The Philippines is one of the countries that faces this problem.
 
“The Philippines needs to review and amend its tobacco control law.  A very big problem there is the composition of the Inter-Agency Committee on Tobacco where the tobacco industry is represented in a committee that is supposed to regulate it,” says Jacky Sarita, managing director of HealthJustice Philippines, a non-profit think-tank that aims to bridge public health and law.

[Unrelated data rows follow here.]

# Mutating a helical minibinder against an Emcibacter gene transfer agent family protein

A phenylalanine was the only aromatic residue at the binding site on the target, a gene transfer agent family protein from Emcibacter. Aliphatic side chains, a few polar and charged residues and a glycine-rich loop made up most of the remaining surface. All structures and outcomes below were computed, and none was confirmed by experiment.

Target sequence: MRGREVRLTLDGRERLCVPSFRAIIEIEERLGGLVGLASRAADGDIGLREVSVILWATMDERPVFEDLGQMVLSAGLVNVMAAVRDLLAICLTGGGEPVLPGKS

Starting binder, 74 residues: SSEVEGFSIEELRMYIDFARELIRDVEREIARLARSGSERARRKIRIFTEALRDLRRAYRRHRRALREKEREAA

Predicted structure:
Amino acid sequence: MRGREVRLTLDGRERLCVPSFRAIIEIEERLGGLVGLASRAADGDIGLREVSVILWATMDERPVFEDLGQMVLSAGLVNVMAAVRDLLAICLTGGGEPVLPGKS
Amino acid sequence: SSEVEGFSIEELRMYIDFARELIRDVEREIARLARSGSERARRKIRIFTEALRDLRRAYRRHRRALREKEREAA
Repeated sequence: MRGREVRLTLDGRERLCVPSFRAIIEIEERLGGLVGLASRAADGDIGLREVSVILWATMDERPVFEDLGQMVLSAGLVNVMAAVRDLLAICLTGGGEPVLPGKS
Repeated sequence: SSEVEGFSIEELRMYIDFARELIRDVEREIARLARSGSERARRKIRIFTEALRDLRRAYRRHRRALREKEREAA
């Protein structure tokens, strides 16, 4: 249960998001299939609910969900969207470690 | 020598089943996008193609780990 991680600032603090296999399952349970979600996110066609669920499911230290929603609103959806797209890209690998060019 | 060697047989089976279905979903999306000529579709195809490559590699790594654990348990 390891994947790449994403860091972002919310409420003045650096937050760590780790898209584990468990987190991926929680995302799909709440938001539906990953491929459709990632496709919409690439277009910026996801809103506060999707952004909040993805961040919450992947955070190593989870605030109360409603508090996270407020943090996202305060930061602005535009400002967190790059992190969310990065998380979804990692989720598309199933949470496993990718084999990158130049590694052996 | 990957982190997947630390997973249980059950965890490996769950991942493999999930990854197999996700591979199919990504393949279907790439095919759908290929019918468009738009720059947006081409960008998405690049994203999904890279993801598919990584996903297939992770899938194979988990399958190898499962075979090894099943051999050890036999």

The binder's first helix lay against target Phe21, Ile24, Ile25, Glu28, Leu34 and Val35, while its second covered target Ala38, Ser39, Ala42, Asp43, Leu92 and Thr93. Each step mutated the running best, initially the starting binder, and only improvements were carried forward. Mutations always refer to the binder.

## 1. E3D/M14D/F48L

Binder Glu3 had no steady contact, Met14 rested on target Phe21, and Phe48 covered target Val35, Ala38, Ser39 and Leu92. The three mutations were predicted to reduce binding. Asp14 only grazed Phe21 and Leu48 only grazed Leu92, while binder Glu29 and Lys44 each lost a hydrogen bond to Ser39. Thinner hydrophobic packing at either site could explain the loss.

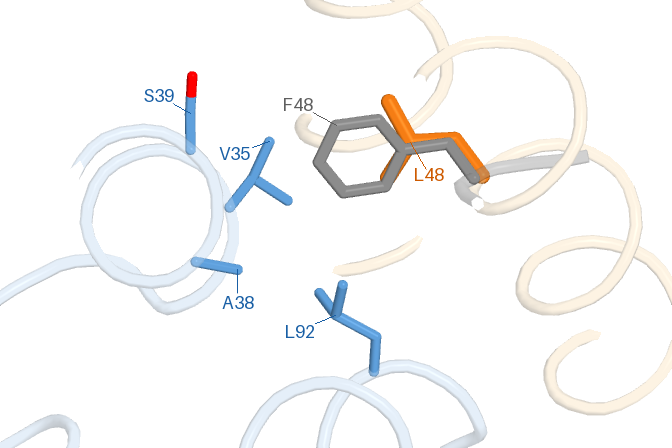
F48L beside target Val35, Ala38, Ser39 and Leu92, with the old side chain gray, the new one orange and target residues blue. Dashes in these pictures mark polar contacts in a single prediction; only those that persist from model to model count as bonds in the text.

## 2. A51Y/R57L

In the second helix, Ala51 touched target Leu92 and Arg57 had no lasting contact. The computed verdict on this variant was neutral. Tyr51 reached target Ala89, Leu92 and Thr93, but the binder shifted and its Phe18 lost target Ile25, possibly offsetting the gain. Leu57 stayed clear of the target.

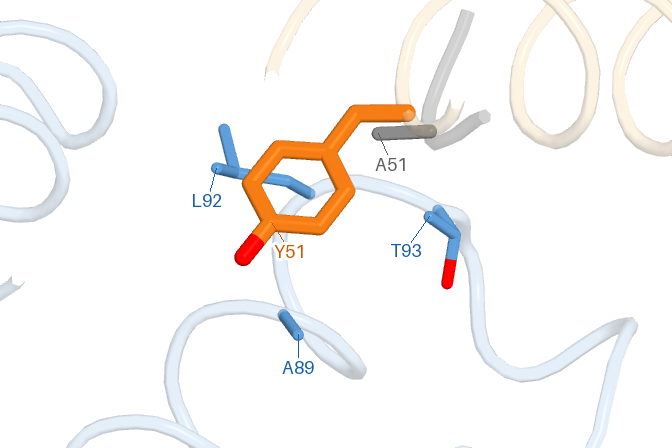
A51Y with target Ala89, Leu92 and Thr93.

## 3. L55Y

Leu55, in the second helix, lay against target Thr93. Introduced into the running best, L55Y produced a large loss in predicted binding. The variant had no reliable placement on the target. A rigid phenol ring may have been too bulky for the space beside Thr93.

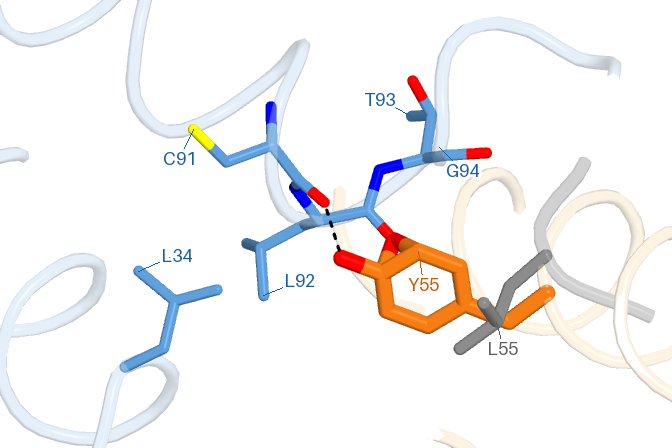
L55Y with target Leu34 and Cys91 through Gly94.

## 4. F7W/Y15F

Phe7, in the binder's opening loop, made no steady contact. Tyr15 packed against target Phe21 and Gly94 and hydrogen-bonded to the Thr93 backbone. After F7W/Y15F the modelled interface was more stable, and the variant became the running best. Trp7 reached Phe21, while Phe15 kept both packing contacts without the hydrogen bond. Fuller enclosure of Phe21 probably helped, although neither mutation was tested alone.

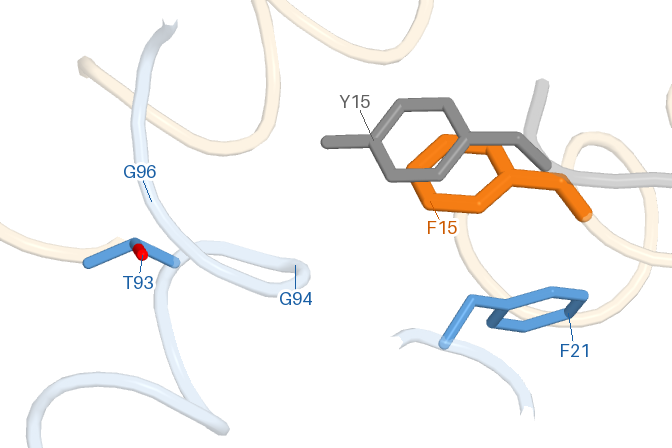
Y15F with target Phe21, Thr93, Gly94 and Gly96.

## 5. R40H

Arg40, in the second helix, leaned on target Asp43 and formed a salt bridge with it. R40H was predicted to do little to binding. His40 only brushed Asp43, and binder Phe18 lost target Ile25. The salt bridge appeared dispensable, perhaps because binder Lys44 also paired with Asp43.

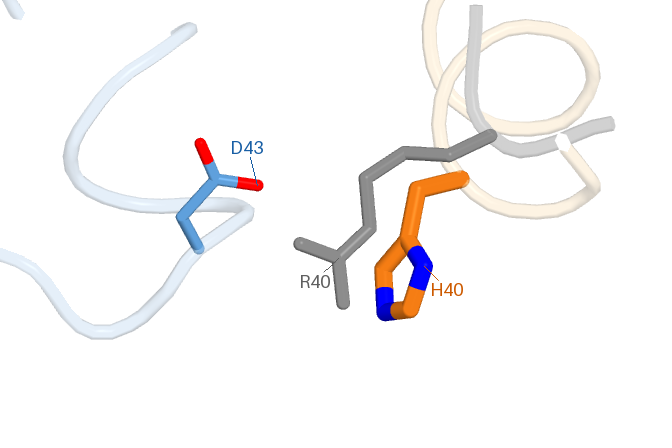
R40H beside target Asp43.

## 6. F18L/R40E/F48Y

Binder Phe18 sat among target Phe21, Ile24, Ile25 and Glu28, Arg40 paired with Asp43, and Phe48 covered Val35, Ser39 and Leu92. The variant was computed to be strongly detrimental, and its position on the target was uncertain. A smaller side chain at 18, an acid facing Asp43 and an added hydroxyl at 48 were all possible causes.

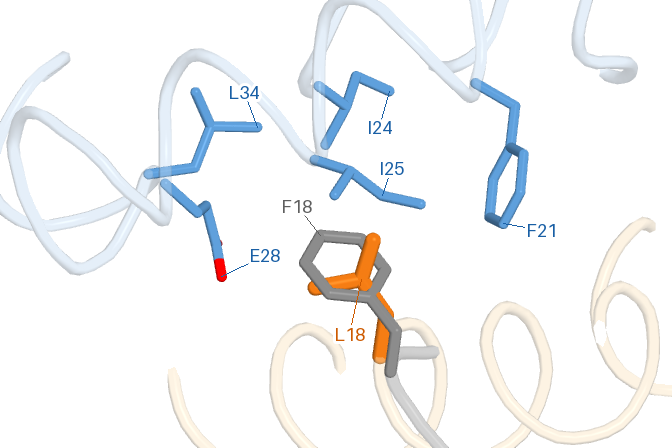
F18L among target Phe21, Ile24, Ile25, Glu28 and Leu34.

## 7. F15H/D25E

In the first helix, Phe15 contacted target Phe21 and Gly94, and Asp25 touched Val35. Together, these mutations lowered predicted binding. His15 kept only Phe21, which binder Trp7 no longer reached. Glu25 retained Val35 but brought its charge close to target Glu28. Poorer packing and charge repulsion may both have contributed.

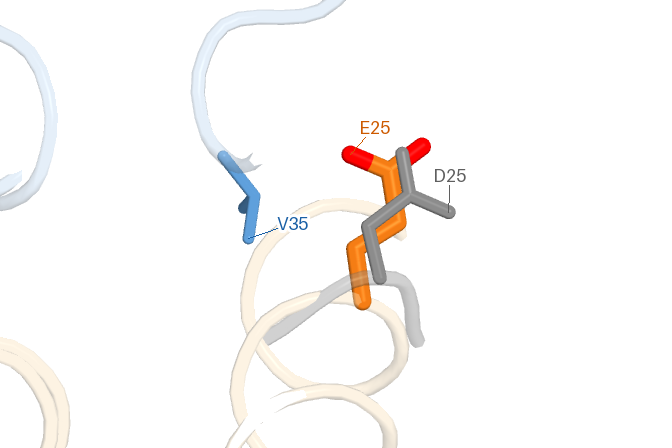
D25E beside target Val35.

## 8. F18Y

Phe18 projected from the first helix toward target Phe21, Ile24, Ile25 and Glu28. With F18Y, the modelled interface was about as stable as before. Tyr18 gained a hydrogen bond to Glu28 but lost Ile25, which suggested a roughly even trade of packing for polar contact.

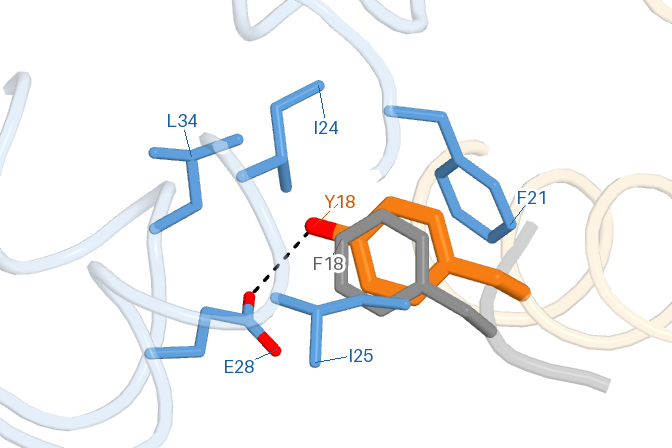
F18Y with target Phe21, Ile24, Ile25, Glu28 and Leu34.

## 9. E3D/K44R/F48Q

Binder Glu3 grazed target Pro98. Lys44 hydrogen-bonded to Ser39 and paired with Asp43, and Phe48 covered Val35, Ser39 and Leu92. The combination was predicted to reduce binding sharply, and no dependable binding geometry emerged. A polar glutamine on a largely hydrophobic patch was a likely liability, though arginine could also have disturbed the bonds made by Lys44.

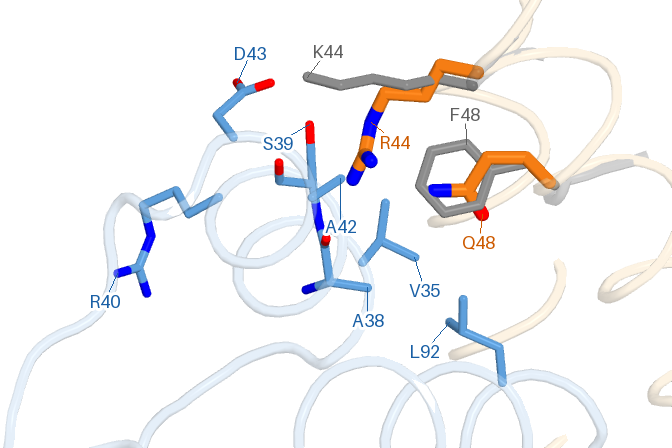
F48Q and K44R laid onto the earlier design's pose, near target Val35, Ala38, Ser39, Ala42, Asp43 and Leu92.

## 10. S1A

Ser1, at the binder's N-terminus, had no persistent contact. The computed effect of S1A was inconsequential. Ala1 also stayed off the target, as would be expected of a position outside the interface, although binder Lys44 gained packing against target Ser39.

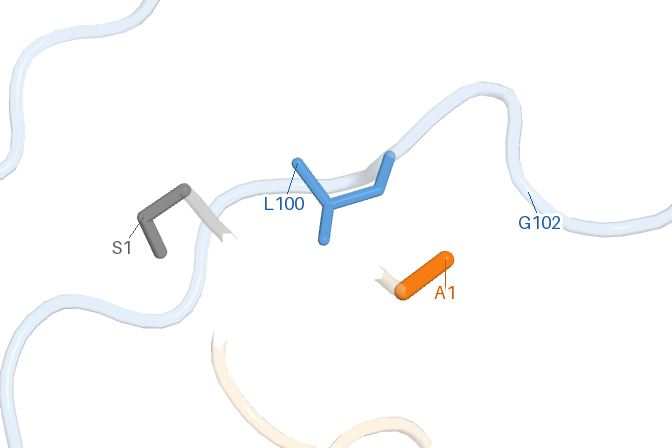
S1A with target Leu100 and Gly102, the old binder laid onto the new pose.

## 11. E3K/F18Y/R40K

Indonesia is another country that has this issue. “Industry intervention to politics and policy in Indonesia is very common,” says Samidi. “The most important thing to eliminate tobacco use in Indonesia is to stop [the] tobacco industry's intervention in any law/issue; tobacco ads, promotion, and sponsorship ban; [and] raise the price [of tobacco products] as high as the tiny pocket can not afford.” According to Samidi, there are currently no policies regulating or banning tobacco product advertising, promotion, and sponsorship. The prices are another issue. “[They are] affordable to children and low-income people.”*

Notably, electronic nicotine delivery systems (ENDS) were not factored in the WHO report. While considered less toxic than conventional cigarettes, there are health risks associated with their use, including cardiovascular and lung disorders as well as nicotine poisoning. These devices may also pose safety issues, given the cases of defective e-cigarette batteries exploding or burning.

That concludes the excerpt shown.